» Try it: Which of the lines below hold the word "containing"? Pull each of them out.

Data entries

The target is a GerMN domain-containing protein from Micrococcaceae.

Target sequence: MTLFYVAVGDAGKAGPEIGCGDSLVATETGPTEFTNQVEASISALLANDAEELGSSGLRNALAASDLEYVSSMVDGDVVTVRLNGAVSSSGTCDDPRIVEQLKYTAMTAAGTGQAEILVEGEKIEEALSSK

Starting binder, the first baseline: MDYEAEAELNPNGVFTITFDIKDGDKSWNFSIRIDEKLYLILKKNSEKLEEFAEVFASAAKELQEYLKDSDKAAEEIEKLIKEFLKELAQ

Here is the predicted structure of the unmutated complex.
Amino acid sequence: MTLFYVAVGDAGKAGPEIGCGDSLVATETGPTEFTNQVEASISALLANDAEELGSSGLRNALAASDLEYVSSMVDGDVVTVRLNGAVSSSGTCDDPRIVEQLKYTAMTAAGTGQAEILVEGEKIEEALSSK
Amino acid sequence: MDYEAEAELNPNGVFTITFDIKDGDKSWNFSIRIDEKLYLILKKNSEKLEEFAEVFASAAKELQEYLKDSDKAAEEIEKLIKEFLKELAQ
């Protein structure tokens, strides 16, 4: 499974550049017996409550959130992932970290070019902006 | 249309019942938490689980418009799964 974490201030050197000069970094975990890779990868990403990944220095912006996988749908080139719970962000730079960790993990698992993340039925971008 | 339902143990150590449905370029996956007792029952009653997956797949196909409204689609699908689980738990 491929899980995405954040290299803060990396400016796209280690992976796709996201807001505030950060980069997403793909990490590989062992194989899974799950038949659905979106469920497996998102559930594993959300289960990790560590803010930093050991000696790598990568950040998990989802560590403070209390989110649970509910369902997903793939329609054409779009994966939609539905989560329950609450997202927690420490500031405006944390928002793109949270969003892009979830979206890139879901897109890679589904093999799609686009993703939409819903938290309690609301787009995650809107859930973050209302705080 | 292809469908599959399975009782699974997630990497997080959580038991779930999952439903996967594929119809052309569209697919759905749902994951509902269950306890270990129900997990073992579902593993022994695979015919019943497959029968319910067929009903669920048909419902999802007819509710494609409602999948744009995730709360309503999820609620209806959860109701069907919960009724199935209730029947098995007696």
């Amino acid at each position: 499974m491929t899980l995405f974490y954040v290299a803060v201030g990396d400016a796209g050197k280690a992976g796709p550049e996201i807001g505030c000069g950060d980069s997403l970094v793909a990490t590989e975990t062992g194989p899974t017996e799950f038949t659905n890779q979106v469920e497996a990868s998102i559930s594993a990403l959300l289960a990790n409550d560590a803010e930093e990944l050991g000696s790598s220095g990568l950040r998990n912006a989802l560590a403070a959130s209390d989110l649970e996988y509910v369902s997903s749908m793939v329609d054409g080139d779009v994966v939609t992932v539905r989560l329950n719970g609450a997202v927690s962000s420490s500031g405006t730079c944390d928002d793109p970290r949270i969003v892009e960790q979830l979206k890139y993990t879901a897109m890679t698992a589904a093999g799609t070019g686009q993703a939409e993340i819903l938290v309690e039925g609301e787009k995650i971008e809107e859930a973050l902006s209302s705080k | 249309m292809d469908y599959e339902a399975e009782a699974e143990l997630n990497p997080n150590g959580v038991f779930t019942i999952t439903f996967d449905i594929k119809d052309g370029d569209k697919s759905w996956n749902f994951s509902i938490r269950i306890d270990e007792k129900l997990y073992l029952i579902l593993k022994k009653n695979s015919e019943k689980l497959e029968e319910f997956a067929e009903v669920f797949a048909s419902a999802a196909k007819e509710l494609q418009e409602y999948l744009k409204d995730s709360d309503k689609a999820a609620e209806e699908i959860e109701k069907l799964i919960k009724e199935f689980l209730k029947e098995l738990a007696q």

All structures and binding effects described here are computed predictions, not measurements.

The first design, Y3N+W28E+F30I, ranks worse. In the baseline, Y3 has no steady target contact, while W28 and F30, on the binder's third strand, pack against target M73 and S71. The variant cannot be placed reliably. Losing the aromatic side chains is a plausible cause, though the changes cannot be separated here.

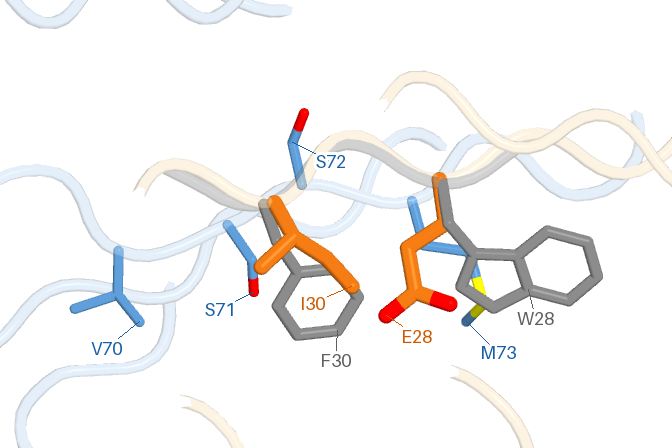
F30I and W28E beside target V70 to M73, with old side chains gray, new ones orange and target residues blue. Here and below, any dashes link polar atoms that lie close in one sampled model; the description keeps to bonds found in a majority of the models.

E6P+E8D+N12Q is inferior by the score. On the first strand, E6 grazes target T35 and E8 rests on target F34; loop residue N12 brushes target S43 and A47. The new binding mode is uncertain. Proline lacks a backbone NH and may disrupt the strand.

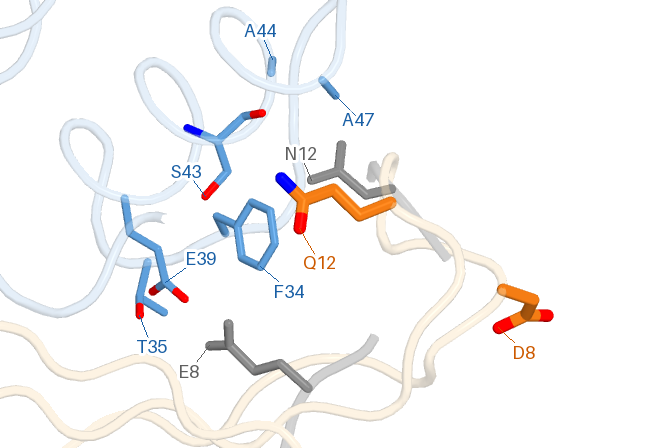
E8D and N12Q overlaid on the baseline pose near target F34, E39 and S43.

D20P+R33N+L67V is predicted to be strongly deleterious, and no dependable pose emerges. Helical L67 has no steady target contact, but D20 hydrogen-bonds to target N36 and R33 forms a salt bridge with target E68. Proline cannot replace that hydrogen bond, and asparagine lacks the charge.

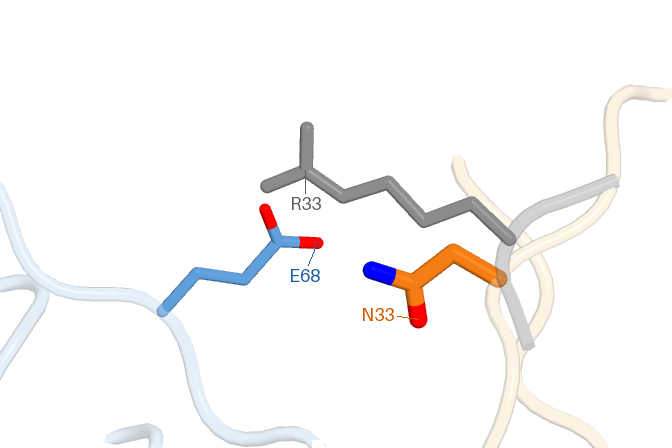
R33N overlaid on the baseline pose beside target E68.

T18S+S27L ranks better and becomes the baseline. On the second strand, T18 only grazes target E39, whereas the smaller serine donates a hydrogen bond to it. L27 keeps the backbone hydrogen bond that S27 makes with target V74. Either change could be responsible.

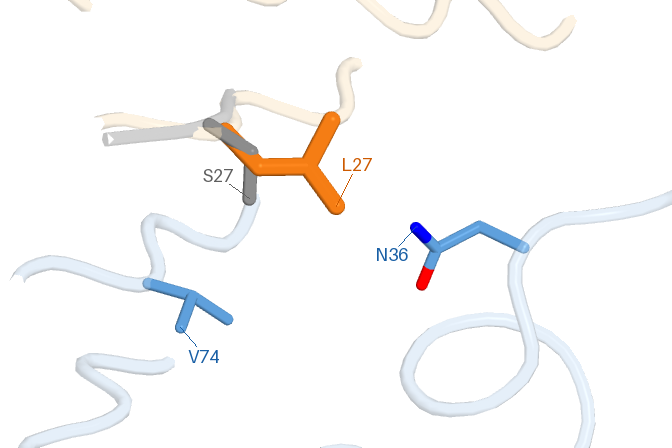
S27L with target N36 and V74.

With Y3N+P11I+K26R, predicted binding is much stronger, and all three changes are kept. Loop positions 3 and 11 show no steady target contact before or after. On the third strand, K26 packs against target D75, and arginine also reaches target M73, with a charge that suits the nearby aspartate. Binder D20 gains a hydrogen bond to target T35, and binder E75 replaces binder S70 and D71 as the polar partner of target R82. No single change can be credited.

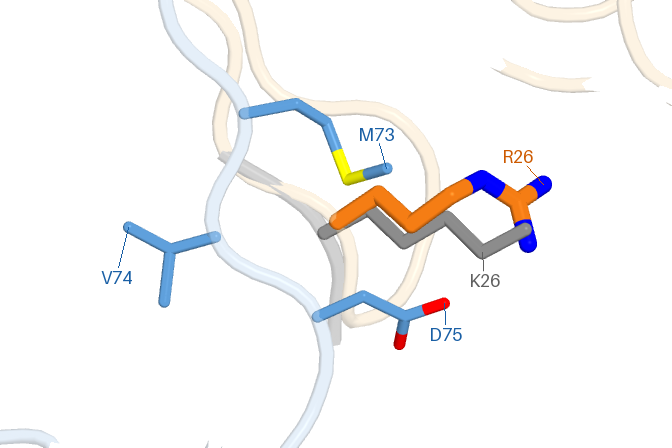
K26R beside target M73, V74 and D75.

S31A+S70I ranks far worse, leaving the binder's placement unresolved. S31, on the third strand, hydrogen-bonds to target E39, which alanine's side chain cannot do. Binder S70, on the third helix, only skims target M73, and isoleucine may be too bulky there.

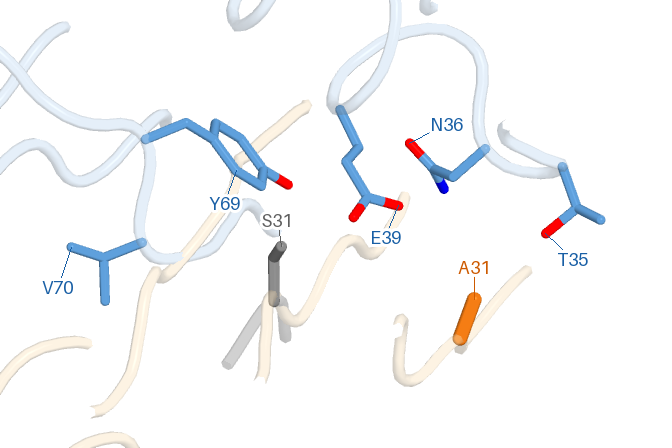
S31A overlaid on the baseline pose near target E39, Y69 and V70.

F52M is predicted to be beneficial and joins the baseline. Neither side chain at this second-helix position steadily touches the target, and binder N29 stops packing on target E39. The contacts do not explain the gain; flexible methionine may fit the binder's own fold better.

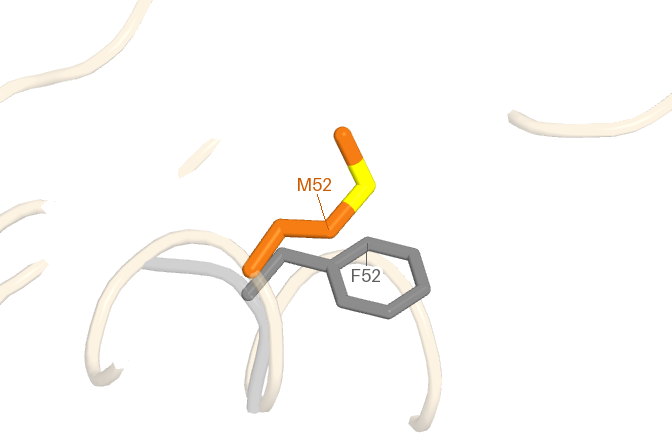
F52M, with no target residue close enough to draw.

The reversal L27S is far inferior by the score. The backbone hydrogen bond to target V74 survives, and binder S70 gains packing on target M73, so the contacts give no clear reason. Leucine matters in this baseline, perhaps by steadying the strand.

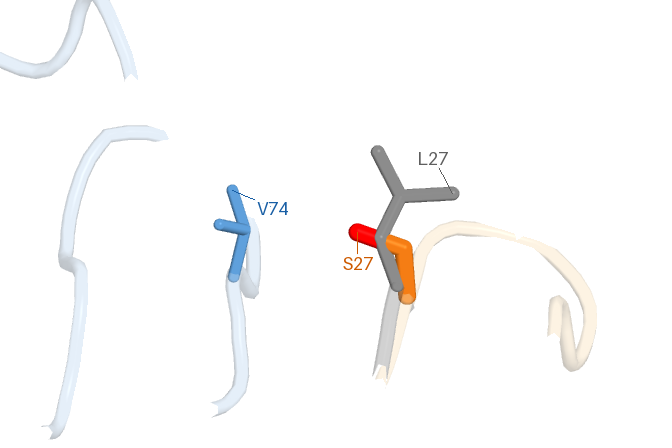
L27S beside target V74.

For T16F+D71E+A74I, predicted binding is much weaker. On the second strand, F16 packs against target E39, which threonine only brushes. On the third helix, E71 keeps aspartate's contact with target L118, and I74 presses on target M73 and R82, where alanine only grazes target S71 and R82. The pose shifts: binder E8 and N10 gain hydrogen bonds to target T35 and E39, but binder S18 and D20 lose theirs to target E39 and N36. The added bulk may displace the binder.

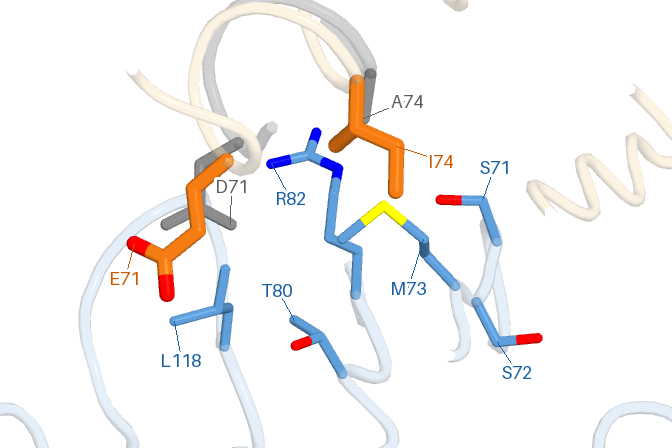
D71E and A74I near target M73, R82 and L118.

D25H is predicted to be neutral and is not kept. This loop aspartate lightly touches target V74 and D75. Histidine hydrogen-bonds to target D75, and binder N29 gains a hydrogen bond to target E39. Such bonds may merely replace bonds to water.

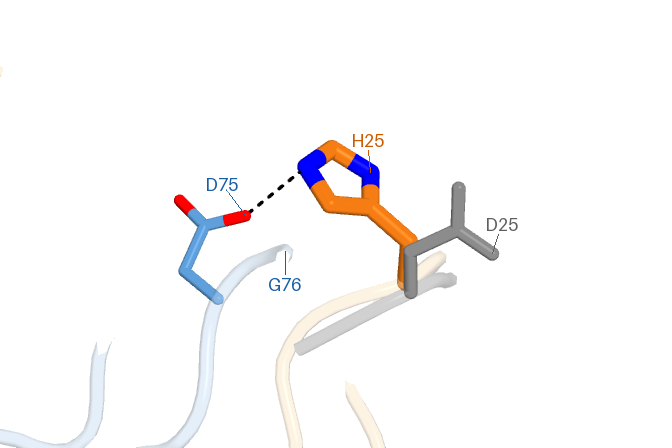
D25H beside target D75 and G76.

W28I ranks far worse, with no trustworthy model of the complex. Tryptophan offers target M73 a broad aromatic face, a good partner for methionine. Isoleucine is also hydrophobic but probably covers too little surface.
...
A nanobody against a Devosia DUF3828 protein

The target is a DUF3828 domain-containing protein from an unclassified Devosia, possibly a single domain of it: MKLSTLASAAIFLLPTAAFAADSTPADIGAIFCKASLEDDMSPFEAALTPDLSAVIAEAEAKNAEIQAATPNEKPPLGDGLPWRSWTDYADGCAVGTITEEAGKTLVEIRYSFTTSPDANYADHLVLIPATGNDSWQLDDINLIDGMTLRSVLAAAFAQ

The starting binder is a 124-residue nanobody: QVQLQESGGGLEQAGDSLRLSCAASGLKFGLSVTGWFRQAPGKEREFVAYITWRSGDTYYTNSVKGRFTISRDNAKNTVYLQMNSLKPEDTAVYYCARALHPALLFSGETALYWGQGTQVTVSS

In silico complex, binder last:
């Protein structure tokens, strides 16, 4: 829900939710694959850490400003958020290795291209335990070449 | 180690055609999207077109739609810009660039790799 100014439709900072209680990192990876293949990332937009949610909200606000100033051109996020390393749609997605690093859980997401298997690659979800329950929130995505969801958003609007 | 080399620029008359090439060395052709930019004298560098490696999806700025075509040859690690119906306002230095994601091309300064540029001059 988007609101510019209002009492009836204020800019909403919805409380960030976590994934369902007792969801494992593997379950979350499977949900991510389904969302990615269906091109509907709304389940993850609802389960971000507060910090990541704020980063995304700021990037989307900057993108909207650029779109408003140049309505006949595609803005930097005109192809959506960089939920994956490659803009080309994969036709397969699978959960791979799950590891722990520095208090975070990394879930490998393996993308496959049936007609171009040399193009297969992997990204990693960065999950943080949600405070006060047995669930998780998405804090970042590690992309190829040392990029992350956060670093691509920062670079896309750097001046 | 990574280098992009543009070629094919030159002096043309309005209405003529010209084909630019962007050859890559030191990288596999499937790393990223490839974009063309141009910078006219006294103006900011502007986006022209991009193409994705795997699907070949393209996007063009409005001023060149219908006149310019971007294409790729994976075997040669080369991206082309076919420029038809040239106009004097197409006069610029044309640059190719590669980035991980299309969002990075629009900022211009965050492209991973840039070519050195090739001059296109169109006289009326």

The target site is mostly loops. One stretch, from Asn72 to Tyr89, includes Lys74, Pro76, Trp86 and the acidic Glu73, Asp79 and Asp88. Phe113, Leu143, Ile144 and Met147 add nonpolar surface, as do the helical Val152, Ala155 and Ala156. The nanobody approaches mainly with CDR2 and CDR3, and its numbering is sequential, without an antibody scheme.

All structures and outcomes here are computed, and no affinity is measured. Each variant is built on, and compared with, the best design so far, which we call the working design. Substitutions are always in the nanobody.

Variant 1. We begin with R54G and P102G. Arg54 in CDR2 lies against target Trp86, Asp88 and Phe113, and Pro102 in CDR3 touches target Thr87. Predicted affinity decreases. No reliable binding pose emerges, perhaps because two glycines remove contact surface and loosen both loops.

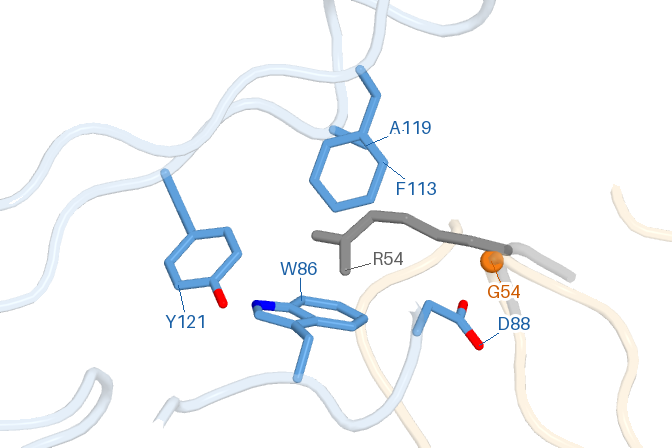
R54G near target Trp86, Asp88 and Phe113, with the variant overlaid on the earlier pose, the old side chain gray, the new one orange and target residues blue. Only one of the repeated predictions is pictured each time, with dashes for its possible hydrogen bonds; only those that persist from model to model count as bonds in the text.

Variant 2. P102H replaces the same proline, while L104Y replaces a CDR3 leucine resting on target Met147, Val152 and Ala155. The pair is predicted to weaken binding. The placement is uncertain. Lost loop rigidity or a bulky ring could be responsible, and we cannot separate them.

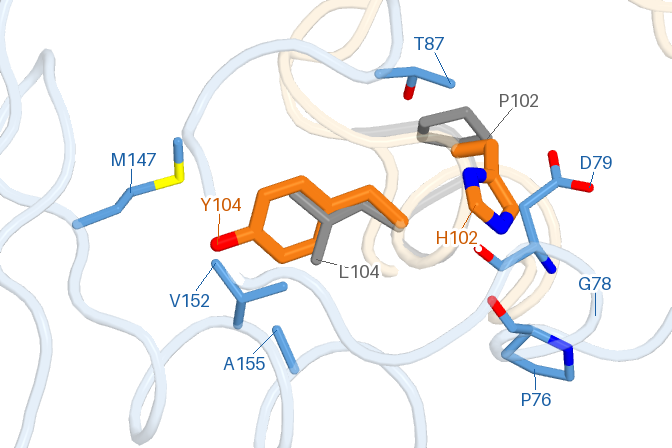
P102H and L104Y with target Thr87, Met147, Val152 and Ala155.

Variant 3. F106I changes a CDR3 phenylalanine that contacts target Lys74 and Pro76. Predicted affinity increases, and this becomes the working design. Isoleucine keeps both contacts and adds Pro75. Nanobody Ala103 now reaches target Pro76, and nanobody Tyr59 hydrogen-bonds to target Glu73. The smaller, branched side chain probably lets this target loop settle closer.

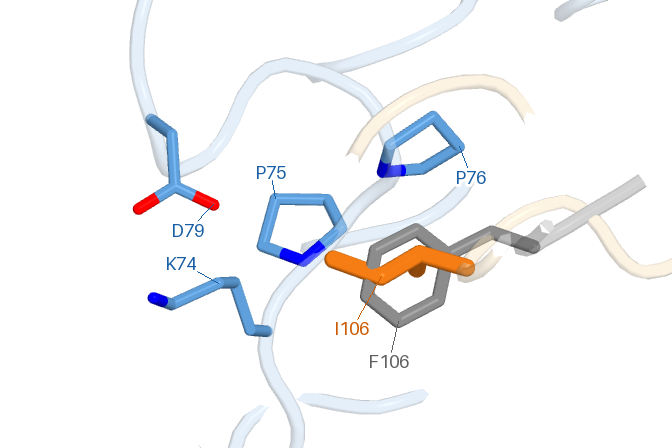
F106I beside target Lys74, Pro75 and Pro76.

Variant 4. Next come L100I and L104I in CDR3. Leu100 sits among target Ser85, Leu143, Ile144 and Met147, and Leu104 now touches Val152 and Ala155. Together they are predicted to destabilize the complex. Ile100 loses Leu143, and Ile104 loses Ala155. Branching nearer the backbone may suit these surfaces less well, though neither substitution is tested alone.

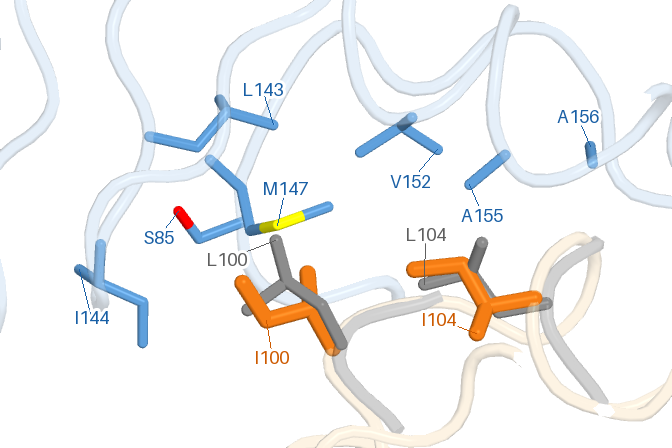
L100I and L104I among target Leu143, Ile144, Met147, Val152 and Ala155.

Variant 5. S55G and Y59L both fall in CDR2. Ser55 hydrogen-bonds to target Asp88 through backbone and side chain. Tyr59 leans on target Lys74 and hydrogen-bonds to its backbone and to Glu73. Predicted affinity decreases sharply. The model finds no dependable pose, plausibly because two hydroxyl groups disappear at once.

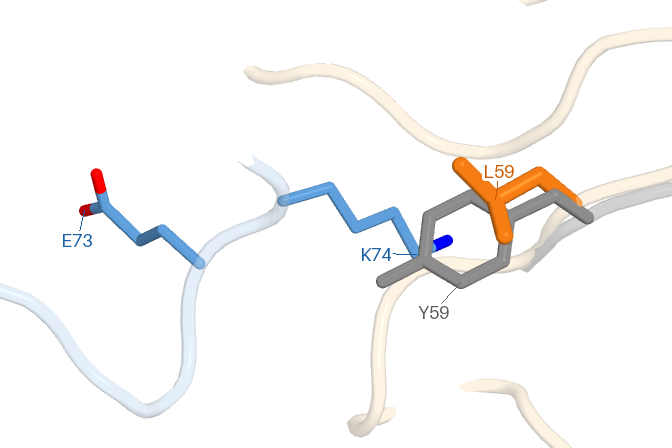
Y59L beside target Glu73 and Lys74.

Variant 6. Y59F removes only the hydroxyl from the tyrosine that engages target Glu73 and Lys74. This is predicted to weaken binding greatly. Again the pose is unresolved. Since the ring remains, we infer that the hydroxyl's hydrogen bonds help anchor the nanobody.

» Completed task:
The target is a GerMN domain-containing protein from Micrococcaceae.
The target is a DUF3828 domain-containing protein from an unclassified Devosia, possibly a single domain of it: MKLSTLASAAIFLLPTAAFAADSTPADIGAIFCKASLEDDMSPFEAALTPDLSAVIAEAEAKNAEIQAATPNEKPPLGDGLPWRSWTDYADGCAVGTITEEAGKTLVEIRYSFTTSPDANYADHLVLIPATGNDSWQLDDINLIDGMTLRSVLAAAFAQ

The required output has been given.